As visitas à cidade ocorreram nos anos de 1872 e 1879. Nesta última passagem, quando ela integrava a companhia dirigida por Guilherme da Silveira. “Na ocasião, subiu ao palco em peças como O Saltimbanco e O Drama do Povo”, registra o pesquisador.
Porém, mesmo a atriz, que uma celebridade do final do século 19, não foi poupada de críticas, conforme relembra Santos. “Nessa, sua performance como Joanna recebeu reparos da crítica, principalmente ao vestuário atrevido para o papel de uma donzela na época, como registrou o Diário de Pelotas em 2 de fevereiro, ao afirmar que ‘Ismênia não esteve isenta de faltas. E não foi menos incorreta no vestuário, exibido com certa licença’”, escreveu no livro sobre a trajetória do Sete de Abril.

Atriz esteve no município em 1872 e 1879 (Foto: Reprodução)
A fama de Ismênia poderia ser comparada a de uma bem-sucedida influencer da atualidade. Tanto que, além do teatro, era protagonista de peças comerciais. Por exemplo, a imagem dela estava estampada no rótulo de uma marca de cigarros de Pernambuco.
A estrela baiana
Conforme o blog Mitos do Teatro Brasileiro, Ismênia dos Santos nasceu na Bahia em 21 de novembro de 1840. A estreia como amadora ocorreu na terra natal. Casada, migrou para o Rio com o marido, o ator Augusto dos Santos, em 1865. Trabalhou sob a direção do grandioso Furtado Coelho, na comédia de três atos Não é com essas. “Foi um acontecimento nos palcos naquele ano de 1865. Depois, tornou-se empresária teatral (Grande Companhia de Teatro de Variedades).”
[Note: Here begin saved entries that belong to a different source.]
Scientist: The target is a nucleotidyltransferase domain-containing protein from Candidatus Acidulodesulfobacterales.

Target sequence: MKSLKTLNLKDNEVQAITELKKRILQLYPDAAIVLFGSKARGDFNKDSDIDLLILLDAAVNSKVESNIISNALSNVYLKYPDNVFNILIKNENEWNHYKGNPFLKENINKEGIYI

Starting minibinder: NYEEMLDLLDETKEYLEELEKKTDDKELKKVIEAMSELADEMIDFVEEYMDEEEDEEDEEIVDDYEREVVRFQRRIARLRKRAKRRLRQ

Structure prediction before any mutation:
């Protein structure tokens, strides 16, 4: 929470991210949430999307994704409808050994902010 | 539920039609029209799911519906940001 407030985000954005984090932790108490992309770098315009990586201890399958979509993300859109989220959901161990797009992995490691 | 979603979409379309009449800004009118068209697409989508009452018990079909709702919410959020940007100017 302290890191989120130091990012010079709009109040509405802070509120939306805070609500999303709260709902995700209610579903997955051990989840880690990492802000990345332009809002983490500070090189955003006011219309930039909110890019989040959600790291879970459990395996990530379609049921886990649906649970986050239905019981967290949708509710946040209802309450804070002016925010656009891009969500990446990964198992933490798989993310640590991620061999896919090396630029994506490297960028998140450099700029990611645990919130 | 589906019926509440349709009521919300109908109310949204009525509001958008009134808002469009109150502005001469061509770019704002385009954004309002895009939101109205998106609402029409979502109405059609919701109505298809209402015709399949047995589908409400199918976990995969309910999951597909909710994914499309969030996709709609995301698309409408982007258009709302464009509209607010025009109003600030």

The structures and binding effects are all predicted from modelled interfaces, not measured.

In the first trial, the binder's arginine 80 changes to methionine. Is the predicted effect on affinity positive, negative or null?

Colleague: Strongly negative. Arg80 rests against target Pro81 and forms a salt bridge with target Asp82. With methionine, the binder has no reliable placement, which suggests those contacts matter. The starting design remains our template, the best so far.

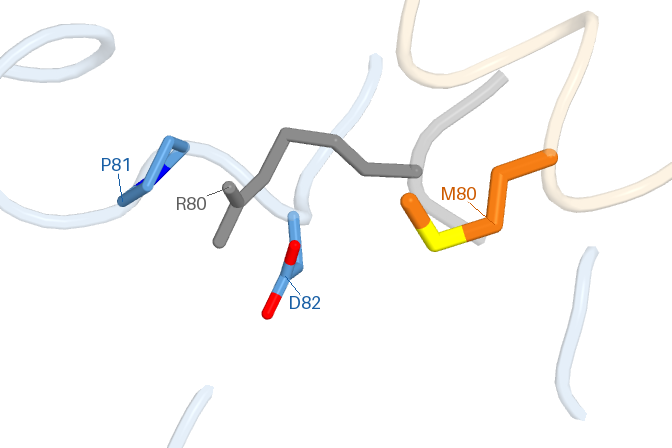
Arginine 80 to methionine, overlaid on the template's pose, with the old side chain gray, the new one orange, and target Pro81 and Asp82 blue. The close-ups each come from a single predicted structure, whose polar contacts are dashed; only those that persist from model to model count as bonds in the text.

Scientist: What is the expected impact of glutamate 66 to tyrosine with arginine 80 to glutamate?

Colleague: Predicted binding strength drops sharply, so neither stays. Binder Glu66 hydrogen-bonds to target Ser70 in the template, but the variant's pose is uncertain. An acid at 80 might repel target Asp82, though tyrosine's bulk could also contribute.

Foi a estrela de grandes sucessos, entre o fim do século 19 e o começo do 20, em espetáculos como O Barbeiro de Servilha, Helena e Mariquinhas. De acordo com o blog, a atriz chamava a atenção pela interpretação “de gestos largos, que atraía um séquito de fãs”.
A personalidade forte dos palcos também se repetia na vida privada. Demonstrando ousadia para uma mulher daquela época, e engajamento político, recitou poemas abolicionistas no Theatro Santa Isabel em Recife. O ato mereceu a aclamação da plateia. De acordo com artigo da seção Grandes Atrizes que o Brasil esqueceu, as cidades que recebiam a companhia de Ismênia Santos eram tidas como prestigiadas.
Fontes: livro Sete de Abril – O teatro do Imperador (Libretos, 2012), Klecio Santos; blog Mitos do Teatro Brasileiro (Projeto criado para a área de Idéias do Centro Cultural Banco do Brasil – CCBB/Brasília)
Há 50 anos
Polícia Militar avalia como bem-sucedida edição
de estreia da Colônia de Férias para crianças

Laranjal foi cenário do projeto (Foto: Reprodução)
Com o fim bem-sucedido da primeira edição da Colônia de Férias do Laranjal, o comando do 4º Batalhão de Polícia Militar, órgão realizador do projeto, prometia um aumento de vagas para o ano seguinte. A atividade ocorreu em janeiro de 1976.
Considerada um êxito, a Colônia de Férias foi encerrada sem incidentes e com a aprovação dos pequenos usuários, divulgaram os realizadores. O encerramento foi realizado com cerimônia no posto policial do 4 BPM, na praia no Laranjal.
Moral e civismo
A solenidade foi aberta com a execução do Hino Nacional e o hasteamento da bandeira do Brasil. Em seguida, as crianças presentes desfilaram em frente ao pavilhão nacional. O evento contou com a presença do comandante do Batalhão, na época, tenente-coronel Adão Pereira de Ávila.
Em 1976, participaram da ação 70 crianças. Durante a execução do projeto, foram desenvolvidas atividades como jogos e educação física. Os pequenos também receberam lições sobre moral e civismo.